Looking at the data below, state how many lines contain "strand". No other words are wanted.

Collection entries
□ □ □ □ □ □ □
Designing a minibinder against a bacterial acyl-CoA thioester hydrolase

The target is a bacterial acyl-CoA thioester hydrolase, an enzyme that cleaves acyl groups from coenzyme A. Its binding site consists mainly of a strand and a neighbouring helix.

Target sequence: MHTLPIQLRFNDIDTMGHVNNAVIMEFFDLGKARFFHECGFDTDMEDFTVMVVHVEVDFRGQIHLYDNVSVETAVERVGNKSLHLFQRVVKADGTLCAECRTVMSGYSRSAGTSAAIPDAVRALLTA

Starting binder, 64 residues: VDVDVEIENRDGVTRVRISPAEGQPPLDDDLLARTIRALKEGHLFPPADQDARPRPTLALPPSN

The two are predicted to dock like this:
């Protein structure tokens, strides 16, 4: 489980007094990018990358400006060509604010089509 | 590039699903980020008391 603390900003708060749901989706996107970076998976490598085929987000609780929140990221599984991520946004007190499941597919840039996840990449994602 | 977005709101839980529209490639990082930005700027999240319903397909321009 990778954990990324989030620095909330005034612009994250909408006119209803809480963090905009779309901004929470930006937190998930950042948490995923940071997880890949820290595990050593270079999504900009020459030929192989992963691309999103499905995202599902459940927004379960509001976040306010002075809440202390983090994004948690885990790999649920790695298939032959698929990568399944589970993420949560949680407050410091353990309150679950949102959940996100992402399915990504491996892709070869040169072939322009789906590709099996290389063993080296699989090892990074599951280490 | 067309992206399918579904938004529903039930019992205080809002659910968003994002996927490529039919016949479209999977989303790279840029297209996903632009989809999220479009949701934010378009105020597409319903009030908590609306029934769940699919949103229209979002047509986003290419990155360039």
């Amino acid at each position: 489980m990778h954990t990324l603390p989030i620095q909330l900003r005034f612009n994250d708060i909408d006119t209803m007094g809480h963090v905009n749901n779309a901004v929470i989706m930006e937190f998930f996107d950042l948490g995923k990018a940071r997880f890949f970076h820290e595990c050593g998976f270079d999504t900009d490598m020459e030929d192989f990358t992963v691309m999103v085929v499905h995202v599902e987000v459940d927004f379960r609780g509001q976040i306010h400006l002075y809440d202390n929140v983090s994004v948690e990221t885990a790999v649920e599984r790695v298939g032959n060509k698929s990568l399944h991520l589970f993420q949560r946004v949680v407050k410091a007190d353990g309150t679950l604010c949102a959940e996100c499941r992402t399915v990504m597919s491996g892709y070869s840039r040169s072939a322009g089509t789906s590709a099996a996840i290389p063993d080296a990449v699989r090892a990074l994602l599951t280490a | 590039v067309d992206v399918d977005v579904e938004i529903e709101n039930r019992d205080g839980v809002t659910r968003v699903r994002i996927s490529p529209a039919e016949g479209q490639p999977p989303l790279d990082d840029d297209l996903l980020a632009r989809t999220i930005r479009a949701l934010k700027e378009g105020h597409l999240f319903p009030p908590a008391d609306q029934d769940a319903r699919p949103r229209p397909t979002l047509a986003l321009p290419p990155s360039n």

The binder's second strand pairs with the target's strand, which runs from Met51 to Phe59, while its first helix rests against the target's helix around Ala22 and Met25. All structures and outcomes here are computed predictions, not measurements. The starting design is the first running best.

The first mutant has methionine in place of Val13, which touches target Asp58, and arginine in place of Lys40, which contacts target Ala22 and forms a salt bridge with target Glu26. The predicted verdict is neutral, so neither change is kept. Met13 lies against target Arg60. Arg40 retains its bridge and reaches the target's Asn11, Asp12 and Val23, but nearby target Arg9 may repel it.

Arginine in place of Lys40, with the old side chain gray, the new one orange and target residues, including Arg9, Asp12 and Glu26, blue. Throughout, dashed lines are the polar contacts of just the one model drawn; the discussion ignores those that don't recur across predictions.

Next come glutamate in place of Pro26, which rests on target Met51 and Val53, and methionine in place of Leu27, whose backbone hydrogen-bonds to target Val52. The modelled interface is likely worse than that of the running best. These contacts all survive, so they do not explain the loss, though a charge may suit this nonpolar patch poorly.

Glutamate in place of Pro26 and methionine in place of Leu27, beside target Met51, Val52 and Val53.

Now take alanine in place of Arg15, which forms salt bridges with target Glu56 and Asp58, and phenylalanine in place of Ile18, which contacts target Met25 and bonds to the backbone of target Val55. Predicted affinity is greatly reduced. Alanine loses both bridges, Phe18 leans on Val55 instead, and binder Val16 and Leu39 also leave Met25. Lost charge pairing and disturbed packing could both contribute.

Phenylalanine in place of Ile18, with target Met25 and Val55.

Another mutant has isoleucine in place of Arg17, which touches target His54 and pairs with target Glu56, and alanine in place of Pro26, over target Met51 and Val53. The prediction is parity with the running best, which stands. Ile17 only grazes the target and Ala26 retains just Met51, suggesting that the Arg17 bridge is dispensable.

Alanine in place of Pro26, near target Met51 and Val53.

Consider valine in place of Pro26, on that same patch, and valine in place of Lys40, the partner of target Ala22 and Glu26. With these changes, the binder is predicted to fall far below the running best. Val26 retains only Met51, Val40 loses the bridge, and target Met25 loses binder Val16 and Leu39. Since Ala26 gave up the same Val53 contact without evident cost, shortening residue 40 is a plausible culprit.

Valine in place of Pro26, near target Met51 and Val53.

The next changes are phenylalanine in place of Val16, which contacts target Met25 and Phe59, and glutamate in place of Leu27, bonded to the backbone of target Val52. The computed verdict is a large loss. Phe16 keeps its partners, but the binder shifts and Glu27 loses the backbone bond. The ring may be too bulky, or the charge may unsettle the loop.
□ □ □ □ □ □ □
● **SOLVED EXERCISE**
2